• **WHAT NEEDS TO BE DONE**: Each entry in the material below should be copied without any alteration.

↓↓↓

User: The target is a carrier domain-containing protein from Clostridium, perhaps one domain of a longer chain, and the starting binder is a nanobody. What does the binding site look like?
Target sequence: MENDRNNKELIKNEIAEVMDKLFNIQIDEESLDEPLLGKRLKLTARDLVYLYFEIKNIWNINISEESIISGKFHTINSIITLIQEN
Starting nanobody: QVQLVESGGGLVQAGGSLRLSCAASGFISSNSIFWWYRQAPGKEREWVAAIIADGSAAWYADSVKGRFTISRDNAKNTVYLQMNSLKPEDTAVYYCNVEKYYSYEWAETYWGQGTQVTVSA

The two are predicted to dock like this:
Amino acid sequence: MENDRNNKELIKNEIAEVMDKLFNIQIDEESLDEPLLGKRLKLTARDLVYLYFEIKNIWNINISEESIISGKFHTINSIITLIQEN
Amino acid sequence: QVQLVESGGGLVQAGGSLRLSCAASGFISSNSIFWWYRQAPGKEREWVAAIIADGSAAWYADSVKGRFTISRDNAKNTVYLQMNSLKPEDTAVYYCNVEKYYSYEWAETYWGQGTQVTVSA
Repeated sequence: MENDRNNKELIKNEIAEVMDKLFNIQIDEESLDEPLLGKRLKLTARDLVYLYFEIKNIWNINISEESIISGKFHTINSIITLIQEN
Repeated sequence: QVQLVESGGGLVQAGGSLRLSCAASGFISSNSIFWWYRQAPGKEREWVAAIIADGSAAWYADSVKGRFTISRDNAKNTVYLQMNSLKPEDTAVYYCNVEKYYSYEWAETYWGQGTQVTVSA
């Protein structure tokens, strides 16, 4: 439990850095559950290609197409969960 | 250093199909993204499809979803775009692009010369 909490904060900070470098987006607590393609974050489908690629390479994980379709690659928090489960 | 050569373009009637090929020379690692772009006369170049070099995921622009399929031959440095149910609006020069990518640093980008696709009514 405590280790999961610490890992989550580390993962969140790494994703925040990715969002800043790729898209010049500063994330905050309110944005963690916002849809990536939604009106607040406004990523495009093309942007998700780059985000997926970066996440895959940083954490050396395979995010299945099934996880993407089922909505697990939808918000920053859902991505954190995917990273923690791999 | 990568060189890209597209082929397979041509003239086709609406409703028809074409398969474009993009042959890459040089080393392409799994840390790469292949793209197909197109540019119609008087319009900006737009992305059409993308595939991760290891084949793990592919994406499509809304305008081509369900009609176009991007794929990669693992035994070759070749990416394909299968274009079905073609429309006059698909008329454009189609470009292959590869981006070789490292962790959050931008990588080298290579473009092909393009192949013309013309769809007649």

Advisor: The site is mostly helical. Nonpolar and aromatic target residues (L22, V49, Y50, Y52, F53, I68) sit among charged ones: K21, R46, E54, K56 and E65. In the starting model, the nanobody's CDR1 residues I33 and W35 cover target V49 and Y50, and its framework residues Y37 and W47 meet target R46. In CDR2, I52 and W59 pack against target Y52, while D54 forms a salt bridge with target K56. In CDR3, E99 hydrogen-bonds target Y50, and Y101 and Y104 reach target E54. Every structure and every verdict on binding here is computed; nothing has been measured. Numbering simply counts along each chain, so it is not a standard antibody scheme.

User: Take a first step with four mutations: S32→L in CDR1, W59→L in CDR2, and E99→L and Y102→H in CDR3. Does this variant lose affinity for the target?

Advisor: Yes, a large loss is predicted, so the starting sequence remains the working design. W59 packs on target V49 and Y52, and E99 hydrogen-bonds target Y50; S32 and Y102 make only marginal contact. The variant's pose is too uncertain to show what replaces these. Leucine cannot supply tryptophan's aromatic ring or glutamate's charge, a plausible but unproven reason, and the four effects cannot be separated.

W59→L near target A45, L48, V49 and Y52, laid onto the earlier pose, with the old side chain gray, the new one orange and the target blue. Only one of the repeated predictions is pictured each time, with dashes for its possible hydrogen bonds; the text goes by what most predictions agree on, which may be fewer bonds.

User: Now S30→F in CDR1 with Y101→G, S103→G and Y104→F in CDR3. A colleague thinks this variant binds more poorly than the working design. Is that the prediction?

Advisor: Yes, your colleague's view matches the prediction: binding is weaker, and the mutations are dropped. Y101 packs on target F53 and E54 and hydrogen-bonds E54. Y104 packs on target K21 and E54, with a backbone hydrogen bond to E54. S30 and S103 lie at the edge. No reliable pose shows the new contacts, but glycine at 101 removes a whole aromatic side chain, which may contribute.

↑↑↑

• **EXERCISE OUTPUT**:
User: The target is a carrier domain-containing protein from Clostridium, perhaps one domain of a longer chain, and the starting binder is a nanobody. What does the binding site look like?
Target sequence: MENDRNNKELIKNEIAEVMDKLFNIQIDEESLDEPLLGKRLKLTARDLVYLYFEIKNIWNINISEESIISGKFHTINSIITLIQEN
Starting nanobody: QVQLVESGGGLVQAGGSLRLSCAASGFISSNSIFWWYRQAPGKEREWVAAIIADGSAAWYADSVKGRFTISRDNAKNTVYLQMNSLKPEDTAVYYCNVEKYYSYEWAETYWGQGTQVTVSA

The two are predicted to dock like this:
Amino acid sequence: MENDRNNKELIKNEIAEVMDKLFNIQIDEESLDEPLLGKRLKLTARDLVYLYFEIKNIWNINISEESIISGKFHTINSIITLIQEN
Amino acid sequence: QVQLVESGGGLVQAGGSLRLSCAASGFISSNSIFWWYRQAPGKEREWVAAIIADGSAAWYADSVKGRFTISRDNAKNTVYLQMNSLKPEDTAVYYCNVEKYYSYEWAETYWGQGTQVTVSA
Repeated sequence: MENDRNNKELIKNEIAEVMDKLFNIQIDEESLDEPLLGKRLKLTARDLVYLYFEIKNIWNINISEESIISGKFHTINSIITLIQEN
Repeated sequence: QVQLVESGGGLVQAGGSLRLSCAASGFISSNSIFWWYRQAPGKEREWVAAIIADGSAAWYADSVKGRFTISRDNAKNTVYLQMNSLKPEDTAVYYCNVEKYYSYEWAETYWGQGTQVTVSA
């Protein structure tokens, strides 16, 4: 439990850095559950290609197409969960 | 250093199909993204499809979803775009692009010369 909490904060900070470098987006607590393609974050489908690629390479994980379709690659928090489960 | 050569373009009637090929020379690692772009006369170049070099995921622009399929031959440095149910609006020069990518640093980008696709009514 405590280790999961610490890992989550580390993962969140790494994703925040990715969002800043790729898209010049500063994330905050309110944005963690916002849809990536939604009106607040406004990523495009093309942007998700780059985000997926970066996440895959940083954490050396395979995010299945099934996880993407089922909505697990939808918000920053859902991505954190995917990273923690791999 | 990568060189890209597209082929397979041509003239086709609406409703028809074409398969474009993009042959890459040089080393392409799994840390790469292949793209197909197109540019119609008087319009900006737009992305059409993308595939991760290891084949793990592919994406499509809304305008081509369900009609176009991007794929990669693992035994070759070749990416394909299968274009079905073609429309006059698909008329454009189609470009292959590869981006070789490292962790959050931008990588080298290579473009092909393009192949013309013309769809007649």

Advisor: The site is mostly helical. Nonpolar and aromatic target residues (L22, V49, Y50, Y52, F53, I68) sit among charged ones: K21, R46, E54, K56 and E65. In the starting model, the nanobody's CDR1 residues I33 and W35 cover target V49 and Y50, and its framework residues Y37 and W47 meet target R46. In CDR2, I52 and W59 pack against target Y52, while D54 forms a salt bridge with target K56. In CDR3, E99 hydrogen-bonds target Y50, and Y101 and Y104 reach target E54. Every structure and every verdict on binding here is computed; nothing has been measured. Numbering simply counts along each chain, so it is not a standard antibody scheme.

User: Take a first step with four mutations: S32→L in CDR1, W59→L in CDR2, and E99→L and Y102→H in CDR3. Does this variant lose affinity for the target?

Advisor: Yes, a large loss is predicted, so the starting sequence remains the working design. W59 packs on target V49 and Y52, and E99 hydrogen-bonds target Y50; S32 and Y102 make only marginal contact. The variant's pose is too uncertain to show what replaces these. Leucine cannot supply tryptophan's aromatic ring or glutamate's charge, a plausible but unproven reason, and the four effects cannot be separated.

W59→L near target A45, L48, V49 and Y52, laid onto the earlier pose, with the old side chain gray, the new one orange and the target blue. Only one of the repeated predictions is pictured each time, with dashes for its possible hydrogen bonds; the text goes by what most predictions agree on, which may be fewer bonds.

User: Now S30→F in CDR1 with Y101→G, S103→G and Y104→F in CDR3. A colleague thinks this variant binds more poorly than the working design. Is that the prediction?

Advisor: Yes, your colleague's view matches the prediction: binding is weaker, and the mutations are dropped. Y101 packs on target F53 and E54 and hydrogen-bonds E54. Y104 packs on target K21 and E54, with a backbone hydrogen bond to E54. S30 and S103 lie at the edge. No reliable pose shows the new contacts, but glycine at 101 removes a whole aromatic side chain, which may contribute.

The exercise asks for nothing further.